On Thu, Jul 10, 2003 at 04:45:58PM +0200, Thomas Shaddack wrote:

It is impossible to get access to the voltage on the DRAM cell capacitors
(at least if the chip is in its case and we can access only its pins). We
can only see if it is in the range for H or L. And after a power-down (or
even a sufficiently long period without a refresh of the given cell) the
cell capacitor loses voltage steadily, reaching the level of L (or maybe
H?) within at most couple seconds.

I would not bet on that for sensitive data. See Peter Gutmans and Ross Anderson's papers on RAM memory remanance.

We were reading remnant state information in DRAMs back in the mid-70s.

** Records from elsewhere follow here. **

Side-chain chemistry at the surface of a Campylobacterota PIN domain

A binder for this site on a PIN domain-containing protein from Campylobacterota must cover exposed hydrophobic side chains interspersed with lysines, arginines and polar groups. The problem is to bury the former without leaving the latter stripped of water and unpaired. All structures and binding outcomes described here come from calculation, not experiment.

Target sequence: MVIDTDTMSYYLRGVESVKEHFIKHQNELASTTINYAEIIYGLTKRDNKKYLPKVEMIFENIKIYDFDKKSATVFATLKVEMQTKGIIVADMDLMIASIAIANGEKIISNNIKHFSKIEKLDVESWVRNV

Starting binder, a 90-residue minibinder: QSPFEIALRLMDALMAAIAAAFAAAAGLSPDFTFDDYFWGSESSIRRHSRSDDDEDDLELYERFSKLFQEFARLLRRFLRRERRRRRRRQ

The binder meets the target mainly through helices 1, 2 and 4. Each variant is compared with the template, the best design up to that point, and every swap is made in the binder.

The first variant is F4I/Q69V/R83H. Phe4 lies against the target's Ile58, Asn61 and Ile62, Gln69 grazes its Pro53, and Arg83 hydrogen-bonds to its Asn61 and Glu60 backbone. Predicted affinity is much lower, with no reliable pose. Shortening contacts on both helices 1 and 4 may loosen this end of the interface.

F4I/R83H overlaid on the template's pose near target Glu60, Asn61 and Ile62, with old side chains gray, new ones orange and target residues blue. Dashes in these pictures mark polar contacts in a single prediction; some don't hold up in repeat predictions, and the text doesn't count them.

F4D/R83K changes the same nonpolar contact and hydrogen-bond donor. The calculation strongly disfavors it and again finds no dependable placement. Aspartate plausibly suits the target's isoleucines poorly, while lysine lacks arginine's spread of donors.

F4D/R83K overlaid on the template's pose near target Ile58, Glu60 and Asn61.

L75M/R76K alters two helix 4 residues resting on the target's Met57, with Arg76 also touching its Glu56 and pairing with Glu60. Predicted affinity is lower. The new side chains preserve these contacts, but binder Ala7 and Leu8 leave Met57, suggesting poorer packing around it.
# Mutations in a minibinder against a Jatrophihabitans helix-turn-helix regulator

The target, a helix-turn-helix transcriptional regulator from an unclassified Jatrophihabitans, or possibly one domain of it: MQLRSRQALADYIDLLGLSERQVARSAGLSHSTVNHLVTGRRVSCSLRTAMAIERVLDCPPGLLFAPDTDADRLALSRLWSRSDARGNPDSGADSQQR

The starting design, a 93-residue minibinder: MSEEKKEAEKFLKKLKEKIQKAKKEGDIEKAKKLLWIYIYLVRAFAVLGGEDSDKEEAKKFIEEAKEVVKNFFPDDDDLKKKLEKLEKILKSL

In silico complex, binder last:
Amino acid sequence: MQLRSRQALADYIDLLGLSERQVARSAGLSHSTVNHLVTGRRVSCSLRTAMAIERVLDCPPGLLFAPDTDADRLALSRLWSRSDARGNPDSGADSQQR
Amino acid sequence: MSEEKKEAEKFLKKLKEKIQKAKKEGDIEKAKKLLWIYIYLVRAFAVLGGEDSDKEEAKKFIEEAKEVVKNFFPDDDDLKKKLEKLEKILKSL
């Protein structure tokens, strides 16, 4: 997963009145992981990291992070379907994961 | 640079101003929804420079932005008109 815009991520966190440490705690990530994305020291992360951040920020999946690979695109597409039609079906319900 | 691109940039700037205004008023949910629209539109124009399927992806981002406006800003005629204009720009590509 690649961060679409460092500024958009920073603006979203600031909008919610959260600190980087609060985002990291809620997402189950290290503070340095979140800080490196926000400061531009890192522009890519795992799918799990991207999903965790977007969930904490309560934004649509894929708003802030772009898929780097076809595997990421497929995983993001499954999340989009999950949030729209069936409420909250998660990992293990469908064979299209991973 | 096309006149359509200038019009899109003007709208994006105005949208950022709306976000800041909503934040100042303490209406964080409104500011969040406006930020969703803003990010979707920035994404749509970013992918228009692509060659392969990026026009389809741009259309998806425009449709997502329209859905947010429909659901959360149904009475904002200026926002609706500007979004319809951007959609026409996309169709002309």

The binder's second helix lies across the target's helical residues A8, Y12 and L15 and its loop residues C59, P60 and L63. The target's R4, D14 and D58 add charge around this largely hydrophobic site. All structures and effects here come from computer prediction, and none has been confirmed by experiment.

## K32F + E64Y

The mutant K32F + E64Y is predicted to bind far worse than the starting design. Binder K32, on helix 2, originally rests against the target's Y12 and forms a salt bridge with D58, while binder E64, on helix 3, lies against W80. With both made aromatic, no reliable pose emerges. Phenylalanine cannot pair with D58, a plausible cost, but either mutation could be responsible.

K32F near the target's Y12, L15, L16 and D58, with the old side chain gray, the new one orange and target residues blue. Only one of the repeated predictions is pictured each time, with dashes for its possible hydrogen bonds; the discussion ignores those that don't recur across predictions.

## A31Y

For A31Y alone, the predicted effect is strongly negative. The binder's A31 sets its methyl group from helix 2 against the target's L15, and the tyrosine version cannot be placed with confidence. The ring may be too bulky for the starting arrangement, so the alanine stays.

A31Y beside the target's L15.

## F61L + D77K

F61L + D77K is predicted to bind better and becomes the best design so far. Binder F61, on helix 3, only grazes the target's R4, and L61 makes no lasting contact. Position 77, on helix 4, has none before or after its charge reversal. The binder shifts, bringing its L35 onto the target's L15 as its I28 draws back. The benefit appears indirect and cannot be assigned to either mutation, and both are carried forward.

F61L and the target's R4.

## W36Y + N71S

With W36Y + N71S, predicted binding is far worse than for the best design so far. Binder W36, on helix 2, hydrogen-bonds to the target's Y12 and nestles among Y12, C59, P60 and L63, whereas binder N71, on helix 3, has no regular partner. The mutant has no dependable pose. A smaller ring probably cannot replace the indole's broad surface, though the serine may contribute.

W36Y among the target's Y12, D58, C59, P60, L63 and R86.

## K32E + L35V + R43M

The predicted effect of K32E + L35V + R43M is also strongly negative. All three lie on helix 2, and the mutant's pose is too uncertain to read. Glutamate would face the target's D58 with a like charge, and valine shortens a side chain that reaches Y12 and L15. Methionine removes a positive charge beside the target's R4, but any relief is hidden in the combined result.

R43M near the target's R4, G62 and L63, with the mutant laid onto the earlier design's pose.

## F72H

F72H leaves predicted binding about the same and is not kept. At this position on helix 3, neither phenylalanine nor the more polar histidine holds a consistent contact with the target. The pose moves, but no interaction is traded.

When a DRAM is powered back up after some period without power there are "remnants" which are not really electrons (which thermalize into the substrate in a matter of microseconds) but which cause "preferential turn-on or turn-off" in the cells, due to shifts in threshold voltage. (This is why irradiation of the DRAMs with gammas can sometimes "freeze" the stored data pattern.)


Intel was the inventor of DRAM and we led the market (along with Mostek) for most of the 1970s. We had some really cool tools for seeing the internal states of DRAMs, before, during, and after things we did to the devices. Powering them off and watching the states they came back up in was child's play.

This effect, of seeing DRAMs "wake up" in preferred states, is a very subtle effect. And no doubt it varies amongst vendors and even between design and process steppings of the same vendor's part.

I would not want to be the forensic data analyst trying to do this, but I expect sometimes they do. The "recover data from voice answering machines" gadget is no doubt much lower tech. Most answering machines are battery-backed (duh), so a forensics expert can keep power maintained and even use the battery-backed store to keep the DRAMs nominally refreshed.

But I thought most modern answering machines which don't use tapes are in fact using flash, not DRAMs. Am I wrong on this? Flash is of course an entirely different story.